• TASK DESCRIPTION: Below are some records. Return exactly the lines from the one with "## Mutant 3: positions 52 and 107" to the one with "## Mutant 5: positions 32 and 107", and nothing else.

--- ENTRIES SUPPLIED Enclosed Below ---

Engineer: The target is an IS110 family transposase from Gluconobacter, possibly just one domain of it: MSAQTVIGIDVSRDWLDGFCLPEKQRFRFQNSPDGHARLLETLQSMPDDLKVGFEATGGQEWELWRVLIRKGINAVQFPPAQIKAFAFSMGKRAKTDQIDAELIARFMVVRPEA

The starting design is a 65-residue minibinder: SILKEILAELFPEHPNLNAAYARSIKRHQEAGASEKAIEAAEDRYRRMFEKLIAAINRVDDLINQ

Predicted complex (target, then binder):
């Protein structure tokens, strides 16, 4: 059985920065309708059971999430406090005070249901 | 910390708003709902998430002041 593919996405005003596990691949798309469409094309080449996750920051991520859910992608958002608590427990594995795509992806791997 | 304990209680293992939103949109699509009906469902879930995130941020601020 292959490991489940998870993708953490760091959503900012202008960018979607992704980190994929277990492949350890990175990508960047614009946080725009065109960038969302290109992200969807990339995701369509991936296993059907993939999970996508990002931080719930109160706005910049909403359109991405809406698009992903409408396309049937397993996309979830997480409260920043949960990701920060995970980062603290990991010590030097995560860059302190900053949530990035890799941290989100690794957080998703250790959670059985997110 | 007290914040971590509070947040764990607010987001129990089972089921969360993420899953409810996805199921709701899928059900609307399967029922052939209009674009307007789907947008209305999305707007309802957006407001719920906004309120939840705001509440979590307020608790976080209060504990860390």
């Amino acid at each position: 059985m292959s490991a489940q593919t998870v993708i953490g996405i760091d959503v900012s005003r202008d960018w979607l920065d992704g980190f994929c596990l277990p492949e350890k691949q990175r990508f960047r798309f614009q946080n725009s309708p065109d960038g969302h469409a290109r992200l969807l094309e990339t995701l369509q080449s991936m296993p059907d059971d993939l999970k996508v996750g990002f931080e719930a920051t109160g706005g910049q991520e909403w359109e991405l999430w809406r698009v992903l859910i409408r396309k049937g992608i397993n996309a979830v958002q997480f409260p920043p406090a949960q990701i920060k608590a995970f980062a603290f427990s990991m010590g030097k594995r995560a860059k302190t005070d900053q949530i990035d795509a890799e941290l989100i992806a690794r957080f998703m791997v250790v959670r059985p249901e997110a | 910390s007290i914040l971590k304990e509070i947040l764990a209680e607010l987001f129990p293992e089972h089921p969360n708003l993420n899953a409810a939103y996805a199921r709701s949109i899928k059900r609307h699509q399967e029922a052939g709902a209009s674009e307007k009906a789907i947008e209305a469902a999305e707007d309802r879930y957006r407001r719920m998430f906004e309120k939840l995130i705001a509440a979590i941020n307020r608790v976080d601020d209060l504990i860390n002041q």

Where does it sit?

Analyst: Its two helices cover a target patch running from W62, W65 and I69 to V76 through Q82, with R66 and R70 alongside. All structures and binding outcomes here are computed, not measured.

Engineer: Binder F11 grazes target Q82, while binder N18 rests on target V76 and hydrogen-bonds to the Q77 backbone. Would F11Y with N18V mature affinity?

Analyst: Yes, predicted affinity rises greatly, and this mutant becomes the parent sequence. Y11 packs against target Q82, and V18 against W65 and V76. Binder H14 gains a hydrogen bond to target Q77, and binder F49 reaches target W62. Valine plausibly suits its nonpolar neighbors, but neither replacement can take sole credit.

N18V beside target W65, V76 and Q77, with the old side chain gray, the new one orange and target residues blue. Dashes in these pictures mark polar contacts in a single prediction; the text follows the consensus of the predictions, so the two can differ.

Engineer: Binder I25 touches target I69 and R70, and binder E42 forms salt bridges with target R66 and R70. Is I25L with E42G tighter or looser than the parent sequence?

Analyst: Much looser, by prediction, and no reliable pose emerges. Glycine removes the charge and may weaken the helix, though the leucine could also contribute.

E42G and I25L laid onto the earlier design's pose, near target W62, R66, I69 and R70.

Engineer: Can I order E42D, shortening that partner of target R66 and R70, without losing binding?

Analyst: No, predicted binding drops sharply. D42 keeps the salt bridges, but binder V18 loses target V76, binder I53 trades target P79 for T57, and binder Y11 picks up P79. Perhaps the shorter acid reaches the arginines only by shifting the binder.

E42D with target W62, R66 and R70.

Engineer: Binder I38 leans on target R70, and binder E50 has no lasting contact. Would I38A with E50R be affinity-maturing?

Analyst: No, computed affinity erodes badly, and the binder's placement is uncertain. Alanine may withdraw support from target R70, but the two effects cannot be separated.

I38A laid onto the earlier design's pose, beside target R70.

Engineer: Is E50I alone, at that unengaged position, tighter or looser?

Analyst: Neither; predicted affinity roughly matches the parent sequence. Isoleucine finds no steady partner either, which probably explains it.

--- End of Enclosed ENTRIES SUPPLIED ---
--- ENTRIES SUPPLIED Enclosed Below ---

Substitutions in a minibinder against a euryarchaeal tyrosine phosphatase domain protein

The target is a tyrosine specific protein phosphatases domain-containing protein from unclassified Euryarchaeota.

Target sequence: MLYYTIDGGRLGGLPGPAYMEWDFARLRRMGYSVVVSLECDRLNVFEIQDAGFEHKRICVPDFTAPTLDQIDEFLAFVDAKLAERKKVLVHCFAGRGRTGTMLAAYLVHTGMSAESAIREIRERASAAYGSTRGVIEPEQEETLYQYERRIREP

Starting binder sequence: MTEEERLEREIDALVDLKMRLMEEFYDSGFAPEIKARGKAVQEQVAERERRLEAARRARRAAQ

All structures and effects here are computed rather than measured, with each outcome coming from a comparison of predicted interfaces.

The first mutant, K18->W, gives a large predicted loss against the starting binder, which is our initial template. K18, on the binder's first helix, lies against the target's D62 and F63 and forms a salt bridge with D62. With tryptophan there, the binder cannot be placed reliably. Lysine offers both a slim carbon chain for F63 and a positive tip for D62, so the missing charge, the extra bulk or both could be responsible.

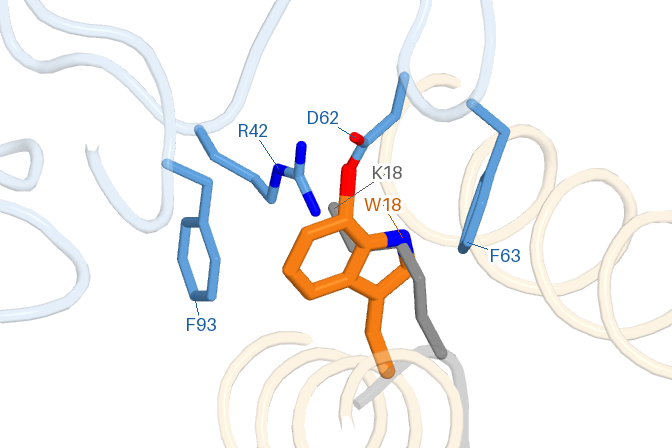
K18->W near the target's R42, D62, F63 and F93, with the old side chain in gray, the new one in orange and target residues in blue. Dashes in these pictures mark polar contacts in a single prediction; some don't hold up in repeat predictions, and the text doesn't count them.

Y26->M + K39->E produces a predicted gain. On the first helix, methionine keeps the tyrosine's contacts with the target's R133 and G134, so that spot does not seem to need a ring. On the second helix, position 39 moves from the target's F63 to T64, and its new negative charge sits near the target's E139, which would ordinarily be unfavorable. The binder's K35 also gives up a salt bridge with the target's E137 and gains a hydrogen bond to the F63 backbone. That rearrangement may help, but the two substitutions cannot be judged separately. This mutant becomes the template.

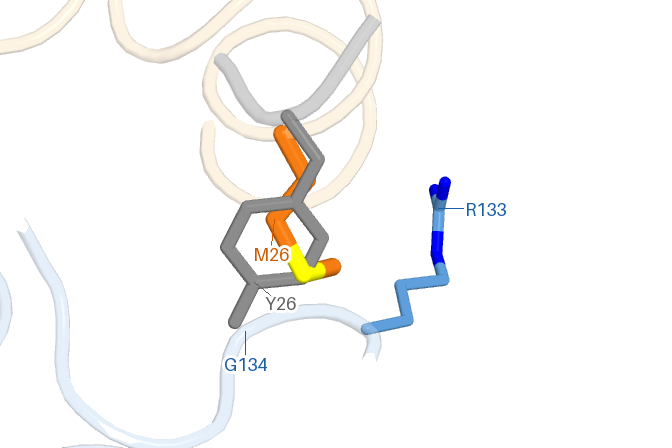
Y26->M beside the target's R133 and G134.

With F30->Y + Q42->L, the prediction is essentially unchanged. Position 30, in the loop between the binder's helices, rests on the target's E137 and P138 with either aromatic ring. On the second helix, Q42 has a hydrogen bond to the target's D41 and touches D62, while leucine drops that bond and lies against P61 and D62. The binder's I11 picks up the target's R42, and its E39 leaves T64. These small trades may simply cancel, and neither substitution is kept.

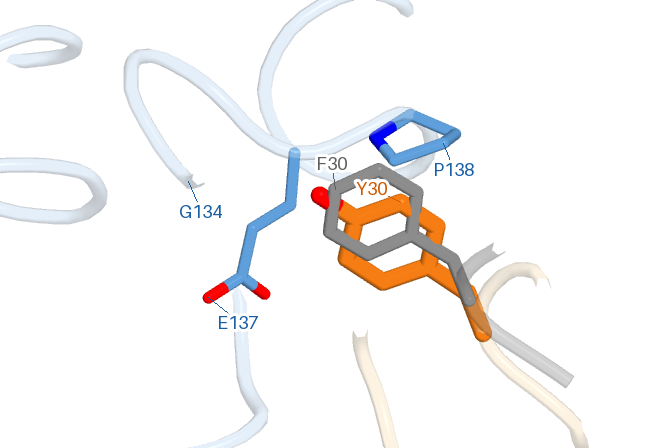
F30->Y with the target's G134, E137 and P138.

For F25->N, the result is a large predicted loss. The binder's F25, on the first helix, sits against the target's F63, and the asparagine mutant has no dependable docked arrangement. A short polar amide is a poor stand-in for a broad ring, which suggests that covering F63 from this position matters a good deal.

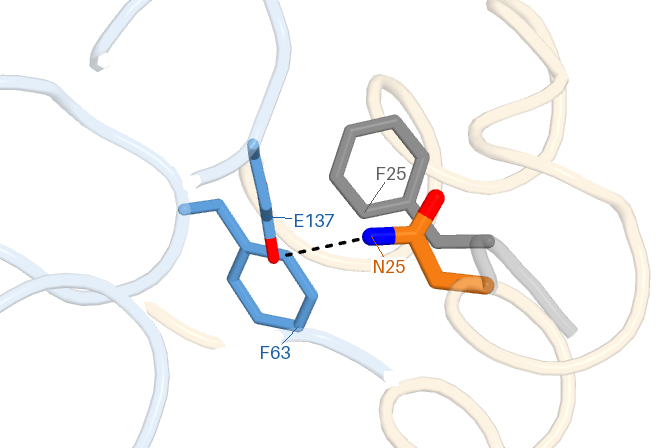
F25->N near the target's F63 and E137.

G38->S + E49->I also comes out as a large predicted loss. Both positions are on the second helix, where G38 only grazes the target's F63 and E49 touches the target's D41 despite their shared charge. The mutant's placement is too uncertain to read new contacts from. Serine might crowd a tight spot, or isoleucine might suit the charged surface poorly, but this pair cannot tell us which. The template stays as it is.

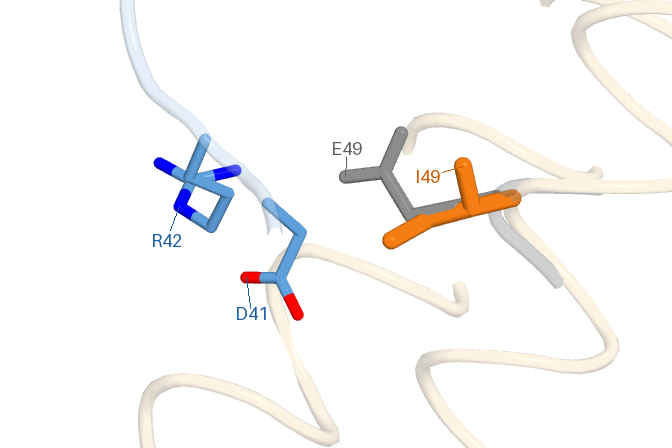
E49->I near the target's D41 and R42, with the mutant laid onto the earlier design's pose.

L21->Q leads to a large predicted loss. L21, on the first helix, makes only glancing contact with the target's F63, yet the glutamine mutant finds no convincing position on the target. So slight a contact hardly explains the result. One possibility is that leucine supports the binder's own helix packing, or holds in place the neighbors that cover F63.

--- End of Enclosed ENTRIES SUPPLIED ---
--- ENTRIES SUPPLIED Enclosed Below ---

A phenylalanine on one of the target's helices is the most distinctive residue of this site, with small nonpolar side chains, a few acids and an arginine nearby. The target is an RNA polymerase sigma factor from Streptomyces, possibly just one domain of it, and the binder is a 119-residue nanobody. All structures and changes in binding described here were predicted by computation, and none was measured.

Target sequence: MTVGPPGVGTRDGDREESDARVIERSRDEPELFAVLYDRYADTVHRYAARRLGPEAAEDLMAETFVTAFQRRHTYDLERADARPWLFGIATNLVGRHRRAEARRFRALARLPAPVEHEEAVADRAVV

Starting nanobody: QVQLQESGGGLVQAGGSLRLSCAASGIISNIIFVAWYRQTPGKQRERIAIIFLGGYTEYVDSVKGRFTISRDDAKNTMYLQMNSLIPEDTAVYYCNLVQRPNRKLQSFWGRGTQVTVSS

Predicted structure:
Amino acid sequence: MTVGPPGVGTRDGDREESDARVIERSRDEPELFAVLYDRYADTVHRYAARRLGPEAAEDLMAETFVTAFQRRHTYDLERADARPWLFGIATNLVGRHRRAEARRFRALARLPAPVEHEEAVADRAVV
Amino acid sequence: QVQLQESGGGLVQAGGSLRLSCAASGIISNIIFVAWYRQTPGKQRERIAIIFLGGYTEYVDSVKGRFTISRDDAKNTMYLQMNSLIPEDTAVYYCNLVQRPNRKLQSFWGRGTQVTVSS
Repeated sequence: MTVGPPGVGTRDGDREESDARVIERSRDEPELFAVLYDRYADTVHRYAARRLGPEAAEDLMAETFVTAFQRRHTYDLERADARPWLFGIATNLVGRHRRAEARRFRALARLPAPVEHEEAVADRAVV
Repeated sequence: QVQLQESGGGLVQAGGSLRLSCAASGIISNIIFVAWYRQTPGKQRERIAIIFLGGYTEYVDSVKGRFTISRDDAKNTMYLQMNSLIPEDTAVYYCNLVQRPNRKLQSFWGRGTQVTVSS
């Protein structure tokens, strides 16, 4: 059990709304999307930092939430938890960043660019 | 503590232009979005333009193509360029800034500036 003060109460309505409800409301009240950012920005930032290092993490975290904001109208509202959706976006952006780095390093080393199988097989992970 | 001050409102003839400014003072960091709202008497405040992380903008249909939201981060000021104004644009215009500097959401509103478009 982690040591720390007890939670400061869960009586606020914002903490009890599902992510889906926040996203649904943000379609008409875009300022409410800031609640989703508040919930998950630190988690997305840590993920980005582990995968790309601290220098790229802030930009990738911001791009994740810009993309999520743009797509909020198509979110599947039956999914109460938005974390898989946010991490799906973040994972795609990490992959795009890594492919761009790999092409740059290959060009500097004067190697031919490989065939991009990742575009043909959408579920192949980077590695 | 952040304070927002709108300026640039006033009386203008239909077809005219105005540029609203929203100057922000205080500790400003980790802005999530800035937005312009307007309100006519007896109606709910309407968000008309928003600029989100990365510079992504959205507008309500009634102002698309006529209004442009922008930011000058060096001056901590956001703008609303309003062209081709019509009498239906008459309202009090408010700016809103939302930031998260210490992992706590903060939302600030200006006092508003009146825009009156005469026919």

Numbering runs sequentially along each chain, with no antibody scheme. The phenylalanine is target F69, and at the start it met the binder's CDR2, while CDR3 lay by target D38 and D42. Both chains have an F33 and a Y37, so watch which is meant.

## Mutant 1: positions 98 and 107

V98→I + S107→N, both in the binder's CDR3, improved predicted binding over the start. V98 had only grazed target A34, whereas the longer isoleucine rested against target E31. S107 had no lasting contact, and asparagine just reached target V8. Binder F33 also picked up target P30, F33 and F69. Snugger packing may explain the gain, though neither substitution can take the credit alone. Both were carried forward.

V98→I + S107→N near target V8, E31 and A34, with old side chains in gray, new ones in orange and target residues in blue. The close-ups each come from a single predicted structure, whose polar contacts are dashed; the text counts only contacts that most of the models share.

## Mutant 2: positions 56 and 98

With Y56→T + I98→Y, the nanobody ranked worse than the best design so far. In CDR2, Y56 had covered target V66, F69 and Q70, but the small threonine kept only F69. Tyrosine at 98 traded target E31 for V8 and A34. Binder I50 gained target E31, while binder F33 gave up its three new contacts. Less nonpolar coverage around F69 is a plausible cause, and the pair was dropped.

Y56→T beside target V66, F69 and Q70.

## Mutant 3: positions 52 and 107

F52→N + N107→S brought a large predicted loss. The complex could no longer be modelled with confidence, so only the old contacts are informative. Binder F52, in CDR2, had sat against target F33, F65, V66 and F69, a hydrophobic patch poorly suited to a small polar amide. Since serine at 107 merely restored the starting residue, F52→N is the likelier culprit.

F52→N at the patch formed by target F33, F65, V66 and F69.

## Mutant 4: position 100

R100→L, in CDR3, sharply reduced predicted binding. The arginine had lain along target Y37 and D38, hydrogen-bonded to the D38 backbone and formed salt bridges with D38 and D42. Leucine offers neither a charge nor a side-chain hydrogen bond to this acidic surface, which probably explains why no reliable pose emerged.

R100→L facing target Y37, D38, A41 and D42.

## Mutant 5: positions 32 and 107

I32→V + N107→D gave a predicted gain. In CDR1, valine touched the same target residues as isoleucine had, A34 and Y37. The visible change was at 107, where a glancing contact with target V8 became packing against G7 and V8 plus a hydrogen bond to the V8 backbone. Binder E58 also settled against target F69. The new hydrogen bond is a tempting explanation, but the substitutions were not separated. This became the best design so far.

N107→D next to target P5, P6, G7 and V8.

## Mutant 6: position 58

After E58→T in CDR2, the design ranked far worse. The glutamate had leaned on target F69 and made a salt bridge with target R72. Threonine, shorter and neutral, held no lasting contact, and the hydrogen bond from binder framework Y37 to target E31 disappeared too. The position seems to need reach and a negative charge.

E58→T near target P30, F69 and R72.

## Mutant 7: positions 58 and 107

--- End of Enclosed ENTRIES SUPPLIED ---

• EXPECTED ANSWER:
## Mutant 3: positions 52 and 107

F52→N + N107→S brought a large predicted loss. The complex could no longer be modelled with confidence, so only the old contacts are informative. Binder F52, in CDR2, had sat against target F33, F65, V66 and F69, a hydrophobic patch poorly suited to a small polar amide. Since serine at 107 merely restored the starting residue, F52→N is the likelier culprit.

F52→N at the patch formed by target F33, F65, V66 and F69.

## Mutant 4: position 100

R100→L, in CDR3, sharply reduced predicted binding. The arginine had lain along target Y37 and D38, hydrogen-bonded to the D38 backbone and formed salt bridges with D38 and D42. Leucine offers neither a charge nor a side-chain hydrogen bond to this acidic surface, which probably explains why no reliable pose emerged.

R100→L facing target Y37, D38, A41 and D42.

## Mutant 5: positions 32 and 107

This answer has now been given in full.